- **Work required**: Which lines of the data contain the string "orange"? Copy every one.

(Stored dataset items)
____________________

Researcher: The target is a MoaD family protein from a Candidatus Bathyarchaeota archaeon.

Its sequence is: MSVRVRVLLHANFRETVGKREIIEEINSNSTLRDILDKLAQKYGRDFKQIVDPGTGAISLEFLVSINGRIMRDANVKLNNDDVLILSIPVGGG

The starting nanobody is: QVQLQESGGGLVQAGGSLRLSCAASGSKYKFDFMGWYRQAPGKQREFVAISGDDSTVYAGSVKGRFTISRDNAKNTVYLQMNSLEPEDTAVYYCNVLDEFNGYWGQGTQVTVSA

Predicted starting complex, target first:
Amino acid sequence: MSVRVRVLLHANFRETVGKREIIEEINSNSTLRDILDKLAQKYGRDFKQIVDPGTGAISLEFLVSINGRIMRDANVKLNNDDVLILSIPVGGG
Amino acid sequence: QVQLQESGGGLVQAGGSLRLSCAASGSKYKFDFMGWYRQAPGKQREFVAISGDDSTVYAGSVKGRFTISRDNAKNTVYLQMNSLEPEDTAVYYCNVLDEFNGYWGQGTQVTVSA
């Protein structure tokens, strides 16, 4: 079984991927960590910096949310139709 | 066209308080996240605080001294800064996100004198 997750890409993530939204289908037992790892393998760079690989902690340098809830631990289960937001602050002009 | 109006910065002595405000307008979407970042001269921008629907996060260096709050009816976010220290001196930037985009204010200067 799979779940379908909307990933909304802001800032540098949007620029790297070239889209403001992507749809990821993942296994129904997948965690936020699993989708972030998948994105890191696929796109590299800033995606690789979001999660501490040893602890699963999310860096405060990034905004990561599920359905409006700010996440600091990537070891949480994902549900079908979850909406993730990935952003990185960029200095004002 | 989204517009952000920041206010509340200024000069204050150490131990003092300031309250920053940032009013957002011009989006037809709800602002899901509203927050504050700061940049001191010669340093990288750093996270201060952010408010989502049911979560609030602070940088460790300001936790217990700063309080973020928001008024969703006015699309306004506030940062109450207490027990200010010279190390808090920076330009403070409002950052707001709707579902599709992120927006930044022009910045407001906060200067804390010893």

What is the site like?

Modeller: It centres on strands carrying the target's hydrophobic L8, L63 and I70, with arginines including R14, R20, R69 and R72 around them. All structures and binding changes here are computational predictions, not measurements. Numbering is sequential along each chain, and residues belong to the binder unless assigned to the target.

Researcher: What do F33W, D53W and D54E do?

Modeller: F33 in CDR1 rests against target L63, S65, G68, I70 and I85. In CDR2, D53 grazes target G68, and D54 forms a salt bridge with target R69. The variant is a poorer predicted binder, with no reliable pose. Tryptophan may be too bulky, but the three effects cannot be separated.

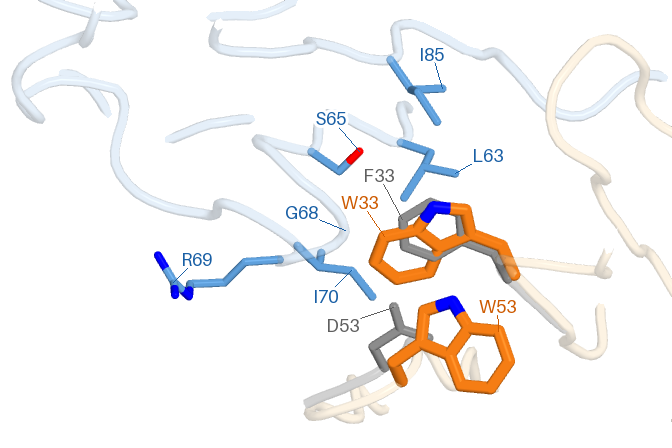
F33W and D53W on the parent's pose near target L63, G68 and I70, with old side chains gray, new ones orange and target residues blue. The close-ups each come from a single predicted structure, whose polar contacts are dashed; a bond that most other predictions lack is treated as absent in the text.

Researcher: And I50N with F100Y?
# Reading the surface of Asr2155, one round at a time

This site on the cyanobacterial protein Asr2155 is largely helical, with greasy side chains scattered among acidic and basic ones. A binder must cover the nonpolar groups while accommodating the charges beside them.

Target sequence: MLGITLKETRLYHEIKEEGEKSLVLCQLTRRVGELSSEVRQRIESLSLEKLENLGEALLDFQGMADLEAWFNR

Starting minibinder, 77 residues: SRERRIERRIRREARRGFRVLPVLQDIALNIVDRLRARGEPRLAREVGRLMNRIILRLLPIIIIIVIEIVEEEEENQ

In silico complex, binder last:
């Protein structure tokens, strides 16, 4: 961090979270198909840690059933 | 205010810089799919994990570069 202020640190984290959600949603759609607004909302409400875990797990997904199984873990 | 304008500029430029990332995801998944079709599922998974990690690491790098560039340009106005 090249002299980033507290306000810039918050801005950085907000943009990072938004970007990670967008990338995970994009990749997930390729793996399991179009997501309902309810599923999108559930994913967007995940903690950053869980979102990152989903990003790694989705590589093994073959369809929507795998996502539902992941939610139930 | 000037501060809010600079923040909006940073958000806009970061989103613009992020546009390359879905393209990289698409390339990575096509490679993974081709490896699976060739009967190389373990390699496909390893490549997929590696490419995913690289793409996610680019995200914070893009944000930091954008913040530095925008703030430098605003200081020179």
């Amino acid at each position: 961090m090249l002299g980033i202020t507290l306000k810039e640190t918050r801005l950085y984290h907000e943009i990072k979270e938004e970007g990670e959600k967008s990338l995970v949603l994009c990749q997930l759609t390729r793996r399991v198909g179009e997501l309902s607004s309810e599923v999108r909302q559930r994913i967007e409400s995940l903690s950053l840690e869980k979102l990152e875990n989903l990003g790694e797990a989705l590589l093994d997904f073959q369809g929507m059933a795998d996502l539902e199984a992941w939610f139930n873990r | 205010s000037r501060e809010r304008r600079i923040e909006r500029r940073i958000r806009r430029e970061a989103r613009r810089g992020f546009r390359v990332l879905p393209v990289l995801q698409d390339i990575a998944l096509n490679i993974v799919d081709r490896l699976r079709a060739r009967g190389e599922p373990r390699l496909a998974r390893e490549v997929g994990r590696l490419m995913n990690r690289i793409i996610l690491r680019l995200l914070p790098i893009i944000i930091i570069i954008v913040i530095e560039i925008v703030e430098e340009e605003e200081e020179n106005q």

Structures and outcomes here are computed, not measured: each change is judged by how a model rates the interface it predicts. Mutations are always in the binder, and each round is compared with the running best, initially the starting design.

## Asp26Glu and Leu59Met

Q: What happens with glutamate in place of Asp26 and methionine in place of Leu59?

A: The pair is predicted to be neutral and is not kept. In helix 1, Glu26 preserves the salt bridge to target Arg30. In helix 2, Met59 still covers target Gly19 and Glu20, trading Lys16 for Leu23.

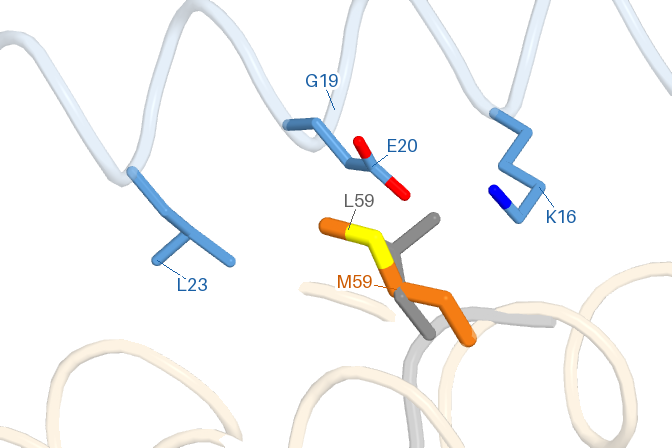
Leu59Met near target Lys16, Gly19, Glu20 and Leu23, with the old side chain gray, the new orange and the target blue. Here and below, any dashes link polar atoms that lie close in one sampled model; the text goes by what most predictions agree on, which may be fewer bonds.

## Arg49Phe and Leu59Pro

____________________

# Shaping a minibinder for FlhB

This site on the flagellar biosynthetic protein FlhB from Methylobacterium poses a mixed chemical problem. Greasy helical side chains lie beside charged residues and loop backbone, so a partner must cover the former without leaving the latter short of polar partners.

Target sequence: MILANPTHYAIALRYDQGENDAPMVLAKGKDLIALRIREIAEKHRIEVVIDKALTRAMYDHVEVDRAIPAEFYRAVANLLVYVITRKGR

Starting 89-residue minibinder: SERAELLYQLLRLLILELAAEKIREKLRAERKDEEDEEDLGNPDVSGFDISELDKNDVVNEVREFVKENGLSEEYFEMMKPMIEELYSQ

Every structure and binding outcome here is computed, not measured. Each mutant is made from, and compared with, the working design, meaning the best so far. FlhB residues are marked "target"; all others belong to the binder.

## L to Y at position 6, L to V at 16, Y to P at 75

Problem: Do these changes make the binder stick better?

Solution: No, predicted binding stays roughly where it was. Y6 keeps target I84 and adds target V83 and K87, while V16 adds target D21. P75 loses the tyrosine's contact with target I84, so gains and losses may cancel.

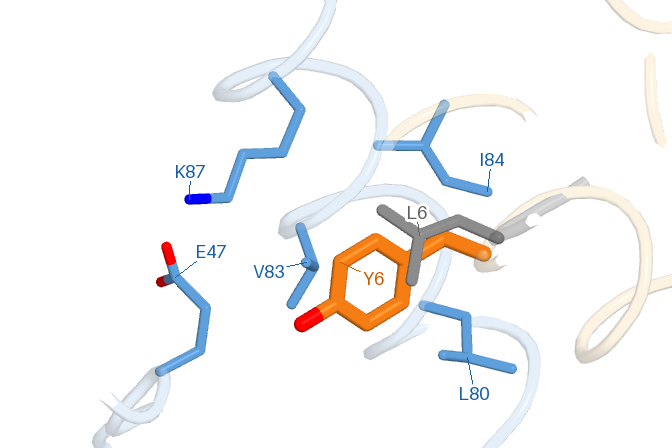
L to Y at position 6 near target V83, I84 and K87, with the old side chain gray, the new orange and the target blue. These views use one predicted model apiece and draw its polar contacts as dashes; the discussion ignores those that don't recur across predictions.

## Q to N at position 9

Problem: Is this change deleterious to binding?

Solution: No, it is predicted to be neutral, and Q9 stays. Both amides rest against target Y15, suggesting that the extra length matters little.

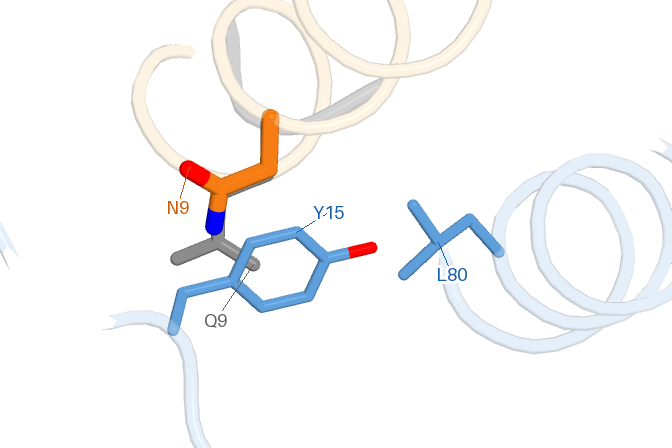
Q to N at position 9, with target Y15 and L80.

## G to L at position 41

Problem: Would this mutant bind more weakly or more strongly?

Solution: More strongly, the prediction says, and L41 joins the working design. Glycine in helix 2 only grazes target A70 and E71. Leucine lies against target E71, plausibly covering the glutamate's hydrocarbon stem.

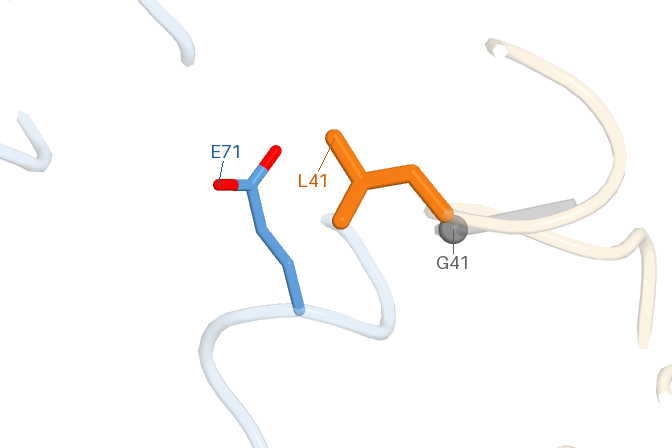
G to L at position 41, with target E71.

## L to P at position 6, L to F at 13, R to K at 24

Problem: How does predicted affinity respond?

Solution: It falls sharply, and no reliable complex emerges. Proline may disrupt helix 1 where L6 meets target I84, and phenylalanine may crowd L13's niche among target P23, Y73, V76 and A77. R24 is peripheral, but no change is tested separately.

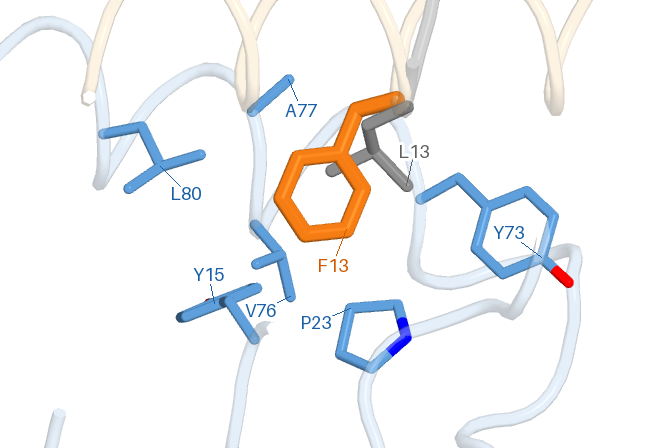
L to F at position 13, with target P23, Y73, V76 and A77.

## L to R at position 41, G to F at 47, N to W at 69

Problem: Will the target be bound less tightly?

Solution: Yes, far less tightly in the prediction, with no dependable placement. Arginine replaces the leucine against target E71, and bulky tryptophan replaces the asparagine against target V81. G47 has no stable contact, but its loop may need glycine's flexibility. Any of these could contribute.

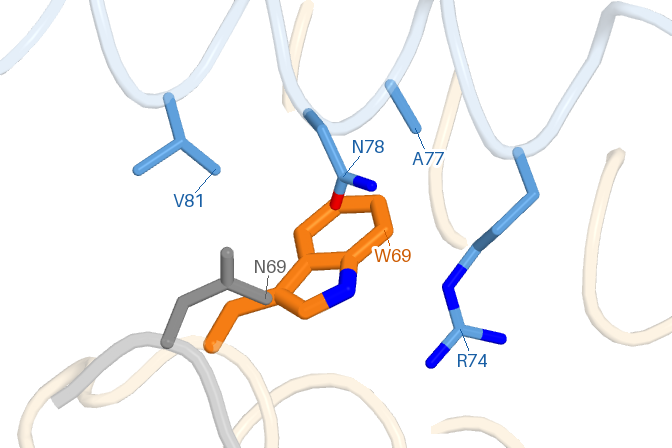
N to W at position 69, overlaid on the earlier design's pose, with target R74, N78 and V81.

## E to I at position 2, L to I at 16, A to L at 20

____________________

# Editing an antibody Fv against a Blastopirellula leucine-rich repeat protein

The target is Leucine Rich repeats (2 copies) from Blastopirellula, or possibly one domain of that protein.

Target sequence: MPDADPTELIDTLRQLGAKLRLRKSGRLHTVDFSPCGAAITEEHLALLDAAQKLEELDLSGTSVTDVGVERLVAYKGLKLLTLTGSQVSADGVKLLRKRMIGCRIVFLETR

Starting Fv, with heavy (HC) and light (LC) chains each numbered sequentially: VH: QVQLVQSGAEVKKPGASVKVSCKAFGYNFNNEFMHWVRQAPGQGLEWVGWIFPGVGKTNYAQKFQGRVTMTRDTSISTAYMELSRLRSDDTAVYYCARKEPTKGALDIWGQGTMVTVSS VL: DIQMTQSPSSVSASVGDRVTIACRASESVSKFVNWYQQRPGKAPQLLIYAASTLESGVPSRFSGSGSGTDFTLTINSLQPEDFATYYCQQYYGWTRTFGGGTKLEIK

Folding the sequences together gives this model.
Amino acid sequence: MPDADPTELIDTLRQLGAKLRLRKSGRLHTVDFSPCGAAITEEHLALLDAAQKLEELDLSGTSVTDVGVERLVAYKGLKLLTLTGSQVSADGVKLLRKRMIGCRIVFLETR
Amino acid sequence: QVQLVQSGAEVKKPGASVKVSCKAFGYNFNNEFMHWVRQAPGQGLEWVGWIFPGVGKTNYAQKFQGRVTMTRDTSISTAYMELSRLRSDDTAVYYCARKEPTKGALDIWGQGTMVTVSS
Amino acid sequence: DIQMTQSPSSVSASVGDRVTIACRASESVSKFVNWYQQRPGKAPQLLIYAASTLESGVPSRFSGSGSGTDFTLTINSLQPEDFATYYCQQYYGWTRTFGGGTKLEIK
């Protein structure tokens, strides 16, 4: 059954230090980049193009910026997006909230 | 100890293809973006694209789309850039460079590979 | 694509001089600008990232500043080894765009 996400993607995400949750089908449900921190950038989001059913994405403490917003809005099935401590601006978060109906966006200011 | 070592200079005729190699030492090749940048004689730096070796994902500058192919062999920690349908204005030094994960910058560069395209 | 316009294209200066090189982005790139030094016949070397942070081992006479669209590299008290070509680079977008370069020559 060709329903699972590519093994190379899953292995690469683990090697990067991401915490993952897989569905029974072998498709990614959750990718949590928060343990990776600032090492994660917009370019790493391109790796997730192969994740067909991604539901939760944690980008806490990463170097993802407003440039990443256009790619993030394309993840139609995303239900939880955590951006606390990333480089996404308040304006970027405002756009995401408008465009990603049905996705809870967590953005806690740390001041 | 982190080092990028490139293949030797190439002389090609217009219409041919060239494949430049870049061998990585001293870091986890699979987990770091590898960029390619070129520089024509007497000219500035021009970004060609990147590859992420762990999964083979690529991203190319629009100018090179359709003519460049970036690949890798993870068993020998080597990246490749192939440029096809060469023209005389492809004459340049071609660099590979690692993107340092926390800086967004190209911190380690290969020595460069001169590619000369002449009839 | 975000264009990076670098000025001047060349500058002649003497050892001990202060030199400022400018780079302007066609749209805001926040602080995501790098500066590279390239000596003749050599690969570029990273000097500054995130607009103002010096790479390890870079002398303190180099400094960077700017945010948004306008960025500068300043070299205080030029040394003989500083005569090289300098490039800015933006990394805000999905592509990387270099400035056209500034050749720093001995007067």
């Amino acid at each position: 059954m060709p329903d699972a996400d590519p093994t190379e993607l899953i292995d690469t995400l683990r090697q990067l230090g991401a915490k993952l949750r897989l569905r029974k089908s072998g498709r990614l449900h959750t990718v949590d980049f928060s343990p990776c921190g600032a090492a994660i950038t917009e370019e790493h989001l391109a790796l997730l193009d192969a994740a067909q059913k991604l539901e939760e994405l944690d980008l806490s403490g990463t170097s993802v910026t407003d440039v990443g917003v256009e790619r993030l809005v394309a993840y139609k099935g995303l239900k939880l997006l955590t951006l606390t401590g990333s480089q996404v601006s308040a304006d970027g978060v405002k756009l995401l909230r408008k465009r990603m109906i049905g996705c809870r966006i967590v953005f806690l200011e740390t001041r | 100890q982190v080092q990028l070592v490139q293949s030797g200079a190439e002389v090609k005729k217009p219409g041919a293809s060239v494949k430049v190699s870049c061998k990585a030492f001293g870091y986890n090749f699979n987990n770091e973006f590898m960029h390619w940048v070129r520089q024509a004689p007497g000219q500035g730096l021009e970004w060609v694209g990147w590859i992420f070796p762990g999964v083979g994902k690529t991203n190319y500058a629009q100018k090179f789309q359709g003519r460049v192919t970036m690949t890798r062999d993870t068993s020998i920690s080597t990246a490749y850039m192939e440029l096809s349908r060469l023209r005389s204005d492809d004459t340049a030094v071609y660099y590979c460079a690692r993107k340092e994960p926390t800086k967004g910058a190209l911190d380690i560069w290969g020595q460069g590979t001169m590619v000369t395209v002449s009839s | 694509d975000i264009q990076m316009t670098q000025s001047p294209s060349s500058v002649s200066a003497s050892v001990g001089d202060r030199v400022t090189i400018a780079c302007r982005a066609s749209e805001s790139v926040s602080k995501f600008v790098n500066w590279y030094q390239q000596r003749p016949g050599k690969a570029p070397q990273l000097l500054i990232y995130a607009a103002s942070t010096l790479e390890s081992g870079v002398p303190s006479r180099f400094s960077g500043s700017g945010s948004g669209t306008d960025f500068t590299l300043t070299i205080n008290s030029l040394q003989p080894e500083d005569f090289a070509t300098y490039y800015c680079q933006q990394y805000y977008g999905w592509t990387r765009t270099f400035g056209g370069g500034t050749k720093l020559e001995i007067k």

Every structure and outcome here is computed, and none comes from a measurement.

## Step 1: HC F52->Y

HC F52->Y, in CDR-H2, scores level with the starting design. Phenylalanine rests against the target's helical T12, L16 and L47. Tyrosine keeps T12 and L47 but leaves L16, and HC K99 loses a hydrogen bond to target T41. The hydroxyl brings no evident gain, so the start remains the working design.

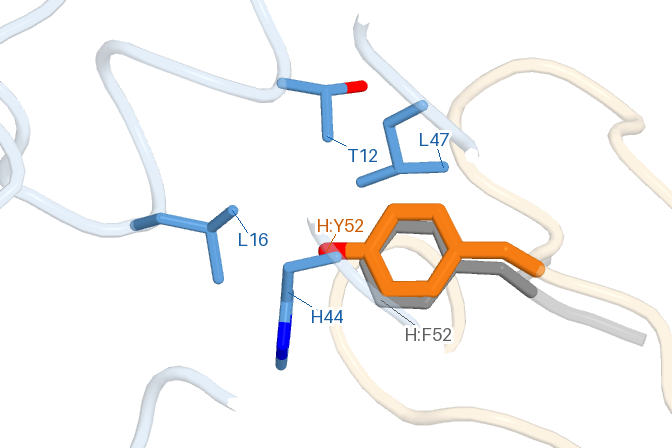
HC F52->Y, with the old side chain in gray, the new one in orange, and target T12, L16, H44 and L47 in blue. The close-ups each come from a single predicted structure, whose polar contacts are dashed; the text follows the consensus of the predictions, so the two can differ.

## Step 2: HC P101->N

____________________

- **Answer to this problem**:
F33W and D53W on the parent's pose near target L63, G68 and I70, with old side chains gray, new ones orange and target residues blue. The close-ups each come from a single predicted structure, whose polar contacts are dashed; a bond that most other predictions lack is treated as absent in the text.
Leu59Met near target Lys16, Gly19, Glu20 and Leu23, with the old side chain gray, the new orange and the target blue. Here and below, any dashes link polar atoms that lie close in one sampled model; the text goes by what most predictions agree on, which may be fewer bonds.
L to Y at position 6 near target V83, I84 and K87, with the old side chain gray, the new orange and the target blue. These views use one predicted model apiece and draw its polar contacts as dashes; the discussion ignores those that don't recur across predictions.
HC F52->Y, with the old side chain in gray, the new one in orange, and target T12, L16, H44 and L47 in blue. The close-ups each come from a single predicted structure, whose polar contacts are dashed; the text follows the consensus of the predictions, so the two can differ.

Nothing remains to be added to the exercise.